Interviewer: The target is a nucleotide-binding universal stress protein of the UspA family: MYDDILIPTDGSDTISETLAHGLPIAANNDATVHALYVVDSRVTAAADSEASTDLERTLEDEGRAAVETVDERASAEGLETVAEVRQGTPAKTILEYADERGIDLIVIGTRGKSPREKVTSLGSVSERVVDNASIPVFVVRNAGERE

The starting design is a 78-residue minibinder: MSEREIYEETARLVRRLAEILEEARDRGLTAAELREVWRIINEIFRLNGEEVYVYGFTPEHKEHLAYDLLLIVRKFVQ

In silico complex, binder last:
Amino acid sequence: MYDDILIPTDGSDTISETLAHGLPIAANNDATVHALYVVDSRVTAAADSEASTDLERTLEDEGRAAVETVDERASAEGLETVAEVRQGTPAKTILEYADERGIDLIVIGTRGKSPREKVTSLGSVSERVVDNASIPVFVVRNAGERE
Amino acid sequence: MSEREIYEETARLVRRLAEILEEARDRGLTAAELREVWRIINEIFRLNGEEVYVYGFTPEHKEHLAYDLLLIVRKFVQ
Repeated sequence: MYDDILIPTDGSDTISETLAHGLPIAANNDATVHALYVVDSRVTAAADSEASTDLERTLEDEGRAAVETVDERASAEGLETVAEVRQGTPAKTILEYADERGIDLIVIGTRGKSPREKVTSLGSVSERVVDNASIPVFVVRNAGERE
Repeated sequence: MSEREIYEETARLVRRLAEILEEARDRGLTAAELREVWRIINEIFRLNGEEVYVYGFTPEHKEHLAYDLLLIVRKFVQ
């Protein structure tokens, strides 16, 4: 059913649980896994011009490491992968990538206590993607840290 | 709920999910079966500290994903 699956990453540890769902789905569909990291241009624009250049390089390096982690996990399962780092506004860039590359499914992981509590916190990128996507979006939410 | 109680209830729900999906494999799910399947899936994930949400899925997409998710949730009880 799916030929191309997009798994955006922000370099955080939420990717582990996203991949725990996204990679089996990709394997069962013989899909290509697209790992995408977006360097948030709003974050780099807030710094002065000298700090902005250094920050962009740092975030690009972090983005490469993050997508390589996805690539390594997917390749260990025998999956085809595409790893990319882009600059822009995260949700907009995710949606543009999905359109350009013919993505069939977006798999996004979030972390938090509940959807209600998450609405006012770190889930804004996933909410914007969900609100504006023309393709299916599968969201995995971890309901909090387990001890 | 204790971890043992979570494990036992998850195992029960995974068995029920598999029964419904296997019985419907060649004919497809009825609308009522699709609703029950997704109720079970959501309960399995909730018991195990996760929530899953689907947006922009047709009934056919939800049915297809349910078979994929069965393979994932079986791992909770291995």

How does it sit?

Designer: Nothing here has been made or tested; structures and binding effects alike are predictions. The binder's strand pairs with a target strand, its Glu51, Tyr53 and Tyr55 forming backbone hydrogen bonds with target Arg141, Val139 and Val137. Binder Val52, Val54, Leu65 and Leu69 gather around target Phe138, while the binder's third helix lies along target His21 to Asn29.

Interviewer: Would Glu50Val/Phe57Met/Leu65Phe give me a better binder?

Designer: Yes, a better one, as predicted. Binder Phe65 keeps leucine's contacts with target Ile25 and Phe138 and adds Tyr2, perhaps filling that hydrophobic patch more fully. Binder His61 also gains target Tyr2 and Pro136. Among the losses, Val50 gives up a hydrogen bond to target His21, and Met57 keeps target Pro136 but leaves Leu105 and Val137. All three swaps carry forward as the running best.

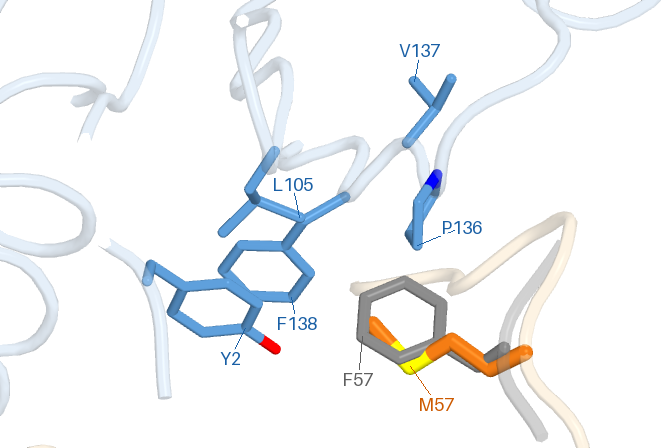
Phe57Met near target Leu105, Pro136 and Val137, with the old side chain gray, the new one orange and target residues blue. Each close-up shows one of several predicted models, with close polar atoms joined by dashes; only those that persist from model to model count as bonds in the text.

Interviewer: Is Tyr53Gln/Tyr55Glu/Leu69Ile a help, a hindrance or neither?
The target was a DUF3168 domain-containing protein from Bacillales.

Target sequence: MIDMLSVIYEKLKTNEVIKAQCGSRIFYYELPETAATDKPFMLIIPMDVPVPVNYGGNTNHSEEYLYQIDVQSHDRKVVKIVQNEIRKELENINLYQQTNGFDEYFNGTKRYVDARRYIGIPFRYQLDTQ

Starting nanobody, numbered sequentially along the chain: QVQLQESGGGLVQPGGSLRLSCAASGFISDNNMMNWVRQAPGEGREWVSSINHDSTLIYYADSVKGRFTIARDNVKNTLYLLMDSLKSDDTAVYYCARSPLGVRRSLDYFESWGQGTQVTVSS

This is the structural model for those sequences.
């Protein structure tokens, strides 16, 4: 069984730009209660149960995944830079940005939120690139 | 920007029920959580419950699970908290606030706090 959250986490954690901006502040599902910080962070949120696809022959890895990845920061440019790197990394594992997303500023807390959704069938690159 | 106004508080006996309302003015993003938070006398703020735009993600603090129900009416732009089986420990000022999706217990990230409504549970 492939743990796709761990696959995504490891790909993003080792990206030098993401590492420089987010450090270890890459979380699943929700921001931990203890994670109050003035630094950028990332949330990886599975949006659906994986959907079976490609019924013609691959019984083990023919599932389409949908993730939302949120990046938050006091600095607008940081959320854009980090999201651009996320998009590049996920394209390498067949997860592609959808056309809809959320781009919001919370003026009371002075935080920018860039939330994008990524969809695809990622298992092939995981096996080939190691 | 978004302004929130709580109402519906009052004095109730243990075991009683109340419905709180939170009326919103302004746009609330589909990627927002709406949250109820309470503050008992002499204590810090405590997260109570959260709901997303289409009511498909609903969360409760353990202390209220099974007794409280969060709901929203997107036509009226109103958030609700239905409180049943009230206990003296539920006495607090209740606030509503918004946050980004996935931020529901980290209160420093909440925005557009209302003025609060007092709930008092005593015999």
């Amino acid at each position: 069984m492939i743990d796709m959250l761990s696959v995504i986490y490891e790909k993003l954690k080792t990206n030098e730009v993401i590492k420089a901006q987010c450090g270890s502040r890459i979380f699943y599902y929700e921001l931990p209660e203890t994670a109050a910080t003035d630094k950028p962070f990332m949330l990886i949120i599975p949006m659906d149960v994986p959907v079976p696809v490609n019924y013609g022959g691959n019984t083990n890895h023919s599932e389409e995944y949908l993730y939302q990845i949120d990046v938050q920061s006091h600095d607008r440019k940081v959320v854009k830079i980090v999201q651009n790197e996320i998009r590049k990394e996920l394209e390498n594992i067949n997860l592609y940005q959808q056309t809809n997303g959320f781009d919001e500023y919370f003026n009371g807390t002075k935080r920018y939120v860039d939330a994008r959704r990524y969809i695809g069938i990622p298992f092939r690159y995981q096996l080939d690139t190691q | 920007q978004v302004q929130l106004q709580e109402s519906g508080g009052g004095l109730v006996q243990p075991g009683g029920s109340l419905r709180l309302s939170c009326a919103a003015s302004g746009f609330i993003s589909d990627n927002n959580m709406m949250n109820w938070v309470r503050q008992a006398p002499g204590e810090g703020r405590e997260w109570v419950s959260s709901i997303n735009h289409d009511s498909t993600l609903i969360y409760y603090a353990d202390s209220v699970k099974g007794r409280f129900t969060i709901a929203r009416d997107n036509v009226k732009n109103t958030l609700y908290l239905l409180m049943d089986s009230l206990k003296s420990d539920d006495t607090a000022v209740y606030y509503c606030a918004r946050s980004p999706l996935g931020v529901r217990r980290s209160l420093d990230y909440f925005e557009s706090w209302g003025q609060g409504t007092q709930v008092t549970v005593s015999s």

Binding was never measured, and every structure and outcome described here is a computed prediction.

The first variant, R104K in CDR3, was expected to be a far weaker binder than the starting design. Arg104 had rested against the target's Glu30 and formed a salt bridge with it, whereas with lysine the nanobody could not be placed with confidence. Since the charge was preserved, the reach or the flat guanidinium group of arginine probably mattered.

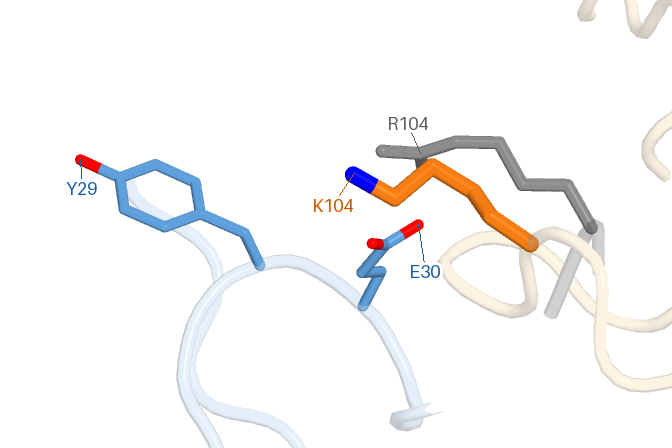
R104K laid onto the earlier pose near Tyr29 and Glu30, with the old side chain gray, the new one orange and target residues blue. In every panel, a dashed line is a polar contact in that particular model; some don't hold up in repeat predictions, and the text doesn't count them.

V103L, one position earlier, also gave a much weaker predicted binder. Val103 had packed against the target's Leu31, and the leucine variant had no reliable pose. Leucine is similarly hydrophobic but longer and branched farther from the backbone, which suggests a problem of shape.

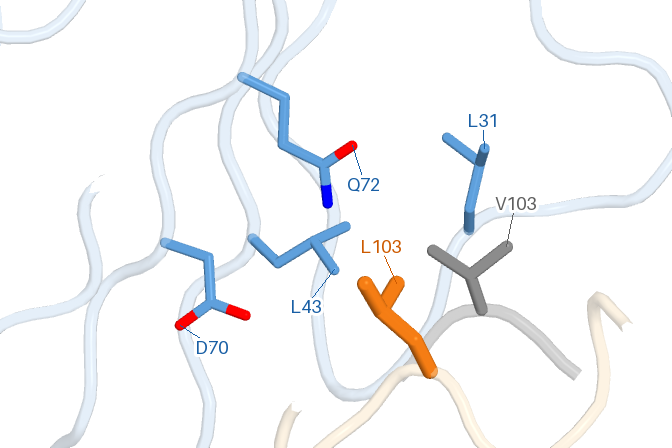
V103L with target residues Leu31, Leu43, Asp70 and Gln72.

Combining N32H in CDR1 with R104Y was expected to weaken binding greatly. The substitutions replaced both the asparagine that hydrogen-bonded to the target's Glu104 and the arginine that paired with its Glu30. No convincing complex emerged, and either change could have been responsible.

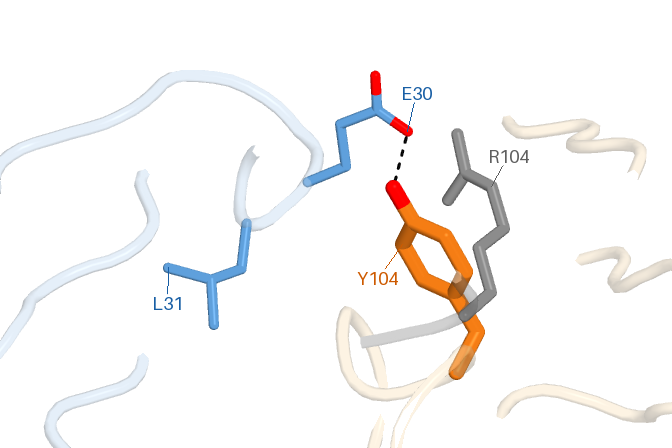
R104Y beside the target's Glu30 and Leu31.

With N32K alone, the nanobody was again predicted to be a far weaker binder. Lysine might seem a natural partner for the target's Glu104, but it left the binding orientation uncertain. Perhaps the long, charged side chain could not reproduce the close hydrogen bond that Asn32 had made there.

□ □ □ □

# Exercise details
Gather all lines of the records that include the word "along".

# Exercise solution
Designer: Nothing here has been made or tested; structures and binding effects alike are predictions. The binder's strand pairs with a target strand, its Glu51, Tyr53 and Tyr55 forming backbone hydrogen bonds with target Arg141, Val139 and Val137. Binder Val52, Val54, Leu65 and Leu69 gather around target Phe138, while the binder's third helix lies along target His21 to Asn29.
Starting nanobody, numbered sequentially along the chain: QVQLQESGGGLVQPGGSLRLSCAASGFISDNNMMNWVRQAPGEGREWVSSINHDSTLIYYADSVKGRFTIARDNVKNTLYLLMDSLKSDDTAVYYCARSPLGVRRSLDYFESWGQGTQVTVSS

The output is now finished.